YOUR SOLIN GENERATED RECIPE
Grilled Chicken Breast with Quinoa and Roasted Broccoli
Lemon-marinated chicken breast grilled until juicy and served over fluffy quinoa with charred roasted broccoli for a satisfying, smoky finish.
INGREDIENTS
5 oz Boneless Skinless Chicken Breast
1/2 cup Cooked Quinoa
1.5 cups Broccoli Florets
2 tsp Extra Virgin Olive Oil
1/2 Lemon (juiced)
Salt, black pepper, and dried oregano to taste
PREPARATION
Preheat your oven to 400°F and line a baking sheet with parchment paper.
Toss the broccoli florets with 1 teaspoon of olive oil, salt, and pepper, then spread them in a single layer on the baking sheet.
Roast the broccoli for 15-20 minutes until the edges are tender and slightly charred.
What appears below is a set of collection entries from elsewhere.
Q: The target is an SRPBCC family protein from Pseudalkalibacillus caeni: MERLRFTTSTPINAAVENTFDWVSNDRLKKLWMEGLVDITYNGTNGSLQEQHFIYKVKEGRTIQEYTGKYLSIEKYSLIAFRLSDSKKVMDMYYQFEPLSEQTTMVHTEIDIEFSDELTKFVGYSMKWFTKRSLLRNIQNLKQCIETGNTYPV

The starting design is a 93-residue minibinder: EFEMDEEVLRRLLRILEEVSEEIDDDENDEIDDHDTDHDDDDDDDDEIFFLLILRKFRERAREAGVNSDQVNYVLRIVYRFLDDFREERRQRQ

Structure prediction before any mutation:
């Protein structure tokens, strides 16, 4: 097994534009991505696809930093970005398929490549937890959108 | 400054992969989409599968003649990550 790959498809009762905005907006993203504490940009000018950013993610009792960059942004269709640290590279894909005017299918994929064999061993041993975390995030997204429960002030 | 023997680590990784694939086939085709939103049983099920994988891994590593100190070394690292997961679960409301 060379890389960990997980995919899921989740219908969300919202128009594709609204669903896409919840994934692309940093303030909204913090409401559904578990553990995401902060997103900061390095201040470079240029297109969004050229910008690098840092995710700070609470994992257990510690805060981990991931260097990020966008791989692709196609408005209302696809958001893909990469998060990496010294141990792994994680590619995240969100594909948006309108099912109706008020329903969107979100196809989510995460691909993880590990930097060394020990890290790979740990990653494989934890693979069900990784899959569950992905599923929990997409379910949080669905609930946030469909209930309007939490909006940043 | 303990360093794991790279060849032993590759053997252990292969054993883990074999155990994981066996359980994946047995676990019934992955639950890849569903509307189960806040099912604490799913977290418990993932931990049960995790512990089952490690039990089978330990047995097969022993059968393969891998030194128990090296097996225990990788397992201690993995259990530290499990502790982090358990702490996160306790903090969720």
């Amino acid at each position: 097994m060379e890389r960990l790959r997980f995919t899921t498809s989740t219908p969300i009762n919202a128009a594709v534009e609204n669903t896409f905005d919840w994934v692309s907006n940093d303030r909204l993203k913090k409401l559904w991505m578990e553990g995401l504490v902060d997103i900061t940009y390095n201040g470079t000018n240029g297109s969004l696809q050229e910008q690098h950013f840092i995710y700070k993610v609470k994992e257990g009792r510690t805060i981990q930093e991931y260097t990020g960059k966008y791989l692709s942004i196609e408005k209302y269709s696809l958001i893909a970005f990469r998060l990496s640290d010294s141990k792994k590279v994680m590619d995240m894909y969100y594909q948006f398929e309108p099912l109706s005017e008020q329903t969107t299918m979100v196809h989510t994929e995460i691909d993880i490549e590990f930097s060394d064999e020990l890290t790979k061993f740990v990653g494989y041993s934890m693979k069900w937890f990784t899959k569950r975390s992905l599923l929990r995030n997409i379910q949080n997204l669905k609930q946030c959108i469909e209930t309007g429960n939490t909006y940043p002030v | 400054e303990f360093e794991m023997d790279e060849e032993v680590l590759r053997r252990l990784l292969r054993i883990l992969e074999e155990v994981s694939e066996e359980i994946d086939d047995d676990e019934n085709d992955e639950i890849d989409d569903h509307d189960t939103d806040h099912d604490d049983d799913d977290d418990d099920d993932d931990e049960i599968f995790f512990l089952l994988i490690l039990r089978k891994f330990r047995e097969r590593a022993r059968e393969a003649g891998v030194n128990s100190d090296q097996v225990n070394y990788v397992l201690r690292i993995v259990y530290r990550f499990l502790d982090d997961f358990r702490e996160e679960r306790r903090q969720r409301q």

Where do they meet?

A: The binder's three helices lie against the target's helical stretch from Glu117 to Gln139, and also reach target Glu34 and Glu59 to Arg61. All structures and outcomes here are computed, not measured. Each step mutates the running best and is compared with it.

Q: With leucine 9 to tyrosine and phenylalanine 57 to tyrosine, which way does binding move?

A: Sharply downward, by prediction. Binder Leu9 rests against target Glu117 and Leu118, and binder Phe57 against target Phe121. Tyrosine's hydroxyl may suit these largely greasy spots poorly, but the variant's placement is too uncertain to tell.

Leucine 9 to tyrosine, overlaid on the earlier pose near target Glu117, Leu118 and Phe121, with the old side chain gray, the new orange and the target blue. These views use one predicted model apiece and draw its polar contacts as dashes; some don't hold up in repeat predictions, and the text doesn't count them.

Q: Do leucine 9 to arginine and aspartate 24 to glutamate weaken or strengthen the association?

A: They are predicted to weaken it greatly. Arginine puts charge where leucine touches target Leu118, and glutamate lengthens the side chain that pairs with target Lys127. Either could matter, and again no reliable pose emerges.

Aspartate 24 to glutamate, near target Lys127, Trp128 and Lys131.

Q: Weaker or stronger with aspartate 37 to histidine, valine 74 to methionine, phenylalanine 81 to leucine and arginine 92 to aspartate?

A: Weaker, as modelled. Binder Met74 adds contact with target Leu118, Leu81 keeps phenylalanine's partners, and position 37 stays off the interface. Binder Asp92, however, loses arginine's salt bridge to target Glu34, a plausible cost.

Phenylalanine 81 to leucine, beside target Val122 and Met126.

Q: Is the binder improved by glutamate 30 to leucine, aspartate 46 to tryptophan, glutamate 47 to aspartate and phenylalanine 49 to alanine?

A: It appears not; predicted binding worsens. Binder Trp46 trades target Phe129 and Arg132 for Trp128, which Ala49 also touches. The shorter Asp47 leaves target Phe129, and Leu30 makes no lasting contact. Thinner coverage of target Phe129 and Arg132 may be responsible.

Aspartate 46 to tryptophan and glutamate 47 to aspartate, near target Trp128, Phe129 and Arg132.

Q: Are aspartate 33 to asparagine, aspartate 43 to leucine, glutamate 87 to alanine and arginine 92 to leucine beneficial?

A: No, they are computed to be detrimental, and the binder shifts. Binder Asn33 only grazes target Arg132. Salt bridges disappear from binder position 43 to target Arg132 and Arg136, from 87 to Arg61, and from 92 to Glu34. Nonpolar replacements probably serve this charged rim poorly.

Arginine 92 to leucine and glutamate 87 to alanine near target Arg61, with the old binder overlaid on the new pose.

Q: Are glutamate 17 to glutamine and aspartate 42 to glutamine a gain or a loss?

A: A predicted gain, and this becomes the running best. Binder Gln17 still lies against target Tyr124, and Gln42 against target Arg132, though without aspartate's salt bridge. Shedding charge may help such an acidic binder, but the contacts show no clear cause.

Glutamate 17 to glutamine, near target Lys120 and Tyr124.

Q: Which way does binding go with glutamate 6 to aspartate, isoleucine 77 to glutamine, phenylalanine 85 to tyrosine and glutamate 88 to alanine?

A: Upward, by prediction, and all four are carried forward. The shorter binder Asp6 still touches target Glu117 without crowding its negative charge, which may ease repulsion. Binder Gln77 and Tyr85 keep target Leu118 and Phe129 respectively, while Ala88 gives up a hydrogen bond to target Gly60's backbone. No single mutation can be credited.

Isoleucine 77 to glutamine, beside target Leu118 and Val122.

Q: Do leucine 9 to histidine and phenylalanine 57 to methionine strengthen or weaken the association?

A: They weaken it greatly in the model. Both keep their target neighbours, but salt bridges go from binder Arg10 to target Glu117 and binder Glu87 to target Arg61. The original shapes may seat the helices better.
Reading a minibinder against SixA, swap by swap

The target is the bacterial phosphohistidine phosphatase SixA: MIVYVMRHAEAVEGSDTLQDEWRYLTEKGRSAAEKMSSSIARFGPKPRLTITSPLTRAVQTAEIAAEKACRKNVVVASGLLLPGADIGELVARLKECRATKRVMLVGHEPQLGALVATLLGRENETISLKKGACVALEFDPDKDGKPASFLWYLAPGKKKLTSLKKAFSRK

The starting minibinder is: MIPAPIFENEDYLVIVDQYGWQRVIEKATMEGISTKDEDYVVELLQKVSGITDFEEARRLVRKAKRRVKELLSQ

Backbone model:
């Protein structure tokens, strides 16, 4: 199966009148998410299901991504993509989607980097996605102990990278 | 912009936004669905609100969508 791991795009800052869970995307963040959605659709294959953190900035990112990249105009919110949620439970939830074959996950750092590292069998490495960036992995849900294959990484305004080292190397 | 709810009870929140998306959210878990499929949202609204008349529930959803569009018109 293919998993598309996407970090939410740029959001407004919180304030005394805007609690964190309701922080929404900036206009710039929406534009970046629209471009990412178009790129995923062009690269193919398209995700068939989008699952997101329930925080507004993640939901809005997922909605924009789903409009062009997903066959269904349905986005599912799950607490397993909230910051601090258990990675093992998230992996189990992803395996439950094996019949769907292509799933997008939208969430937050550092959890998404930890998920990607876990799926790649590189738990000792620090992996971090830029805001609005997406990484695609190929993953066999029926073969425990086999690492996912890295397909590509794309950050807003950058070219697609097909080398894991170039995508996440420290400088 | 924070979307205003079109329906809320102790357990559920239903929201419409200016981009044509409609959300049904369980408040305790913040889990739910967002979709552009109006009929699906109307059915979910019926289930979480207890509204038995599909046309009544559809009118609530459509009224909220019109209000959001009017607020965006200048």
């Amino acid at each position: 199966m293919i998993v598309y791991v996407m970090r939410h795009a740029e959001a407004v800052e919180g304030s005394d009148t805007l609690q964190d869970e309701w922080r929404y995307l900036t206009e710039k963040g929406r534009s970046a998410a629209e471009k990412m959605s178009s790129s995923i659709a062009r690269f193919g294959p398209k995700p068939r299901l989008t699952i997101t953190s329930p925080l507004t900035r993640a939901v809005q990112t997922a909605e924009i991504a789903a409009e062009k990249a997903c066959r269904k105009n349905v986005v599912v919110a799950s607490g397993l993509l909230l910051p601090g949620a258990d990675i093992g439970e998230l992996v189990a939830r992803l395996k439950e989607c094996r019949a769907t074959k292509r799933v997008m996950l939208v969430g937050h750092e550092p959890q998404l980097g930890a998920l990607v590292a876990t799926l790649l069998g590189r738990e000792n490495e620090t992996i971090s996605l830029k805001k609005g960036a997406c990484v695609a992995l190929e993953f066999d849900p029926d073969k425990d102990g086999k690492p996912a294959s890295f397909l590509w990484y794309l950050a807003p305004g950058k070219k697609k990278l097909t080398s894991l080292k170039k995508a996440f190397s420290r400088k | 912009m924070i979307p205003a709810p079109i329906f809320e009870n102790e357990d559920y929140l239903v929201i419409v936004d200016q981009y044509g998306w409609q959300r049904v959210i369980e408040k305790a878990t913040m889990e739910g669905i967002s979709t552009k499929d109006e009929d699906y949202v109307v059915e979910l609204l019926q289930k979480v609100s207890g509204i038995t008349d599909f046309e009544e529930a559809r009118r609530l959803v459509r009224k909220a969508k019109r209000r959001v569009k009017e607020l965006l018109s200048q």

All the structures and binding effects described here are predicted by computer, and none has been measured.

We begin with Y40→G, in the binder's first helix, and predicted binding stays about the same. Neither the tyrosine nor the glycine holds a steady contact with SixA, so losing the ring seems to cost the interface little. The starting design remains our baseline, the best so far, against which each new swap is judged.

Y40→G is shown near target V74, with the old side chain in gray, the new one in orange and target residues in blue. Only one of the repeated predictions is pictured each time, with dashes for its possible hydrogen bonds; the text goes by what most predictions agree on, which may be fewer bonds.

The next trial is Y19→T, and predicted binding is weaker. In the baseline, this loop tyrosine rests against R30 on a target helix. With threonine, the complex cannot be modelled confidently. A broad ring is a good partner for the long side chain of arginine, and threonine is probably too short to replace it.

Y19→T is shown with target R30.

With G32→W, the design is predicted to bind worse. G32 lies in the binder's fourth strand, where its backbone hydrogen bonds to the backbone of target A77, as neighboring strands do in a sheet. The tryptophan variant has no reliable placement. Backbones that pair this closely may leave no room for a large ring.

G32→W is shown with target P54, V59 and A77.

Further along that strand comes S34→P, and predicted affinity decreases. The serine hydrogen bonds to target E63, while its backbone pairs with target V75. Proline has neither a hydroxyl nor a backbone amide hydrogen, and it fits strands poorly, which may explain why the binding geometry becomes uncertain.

While the broccoli roasts, whisk together the remaining 1 teaspoon of olive oil, lemon juice, oregano, salt, and pepper in a small bowl.
Coat the chicken breast in the lemon-herb marinade and grill over medium-high heat for 6-7 minutes per side until the internal temperature reaches 165°F.
Let the chicken rest for 3 minutes before slicing it into strips.
Fluff the pre-cooked quinoa with a fork and place it in a bowl.
Top the quinoa with the sliced grilled chicken and the roasted broccoli florets.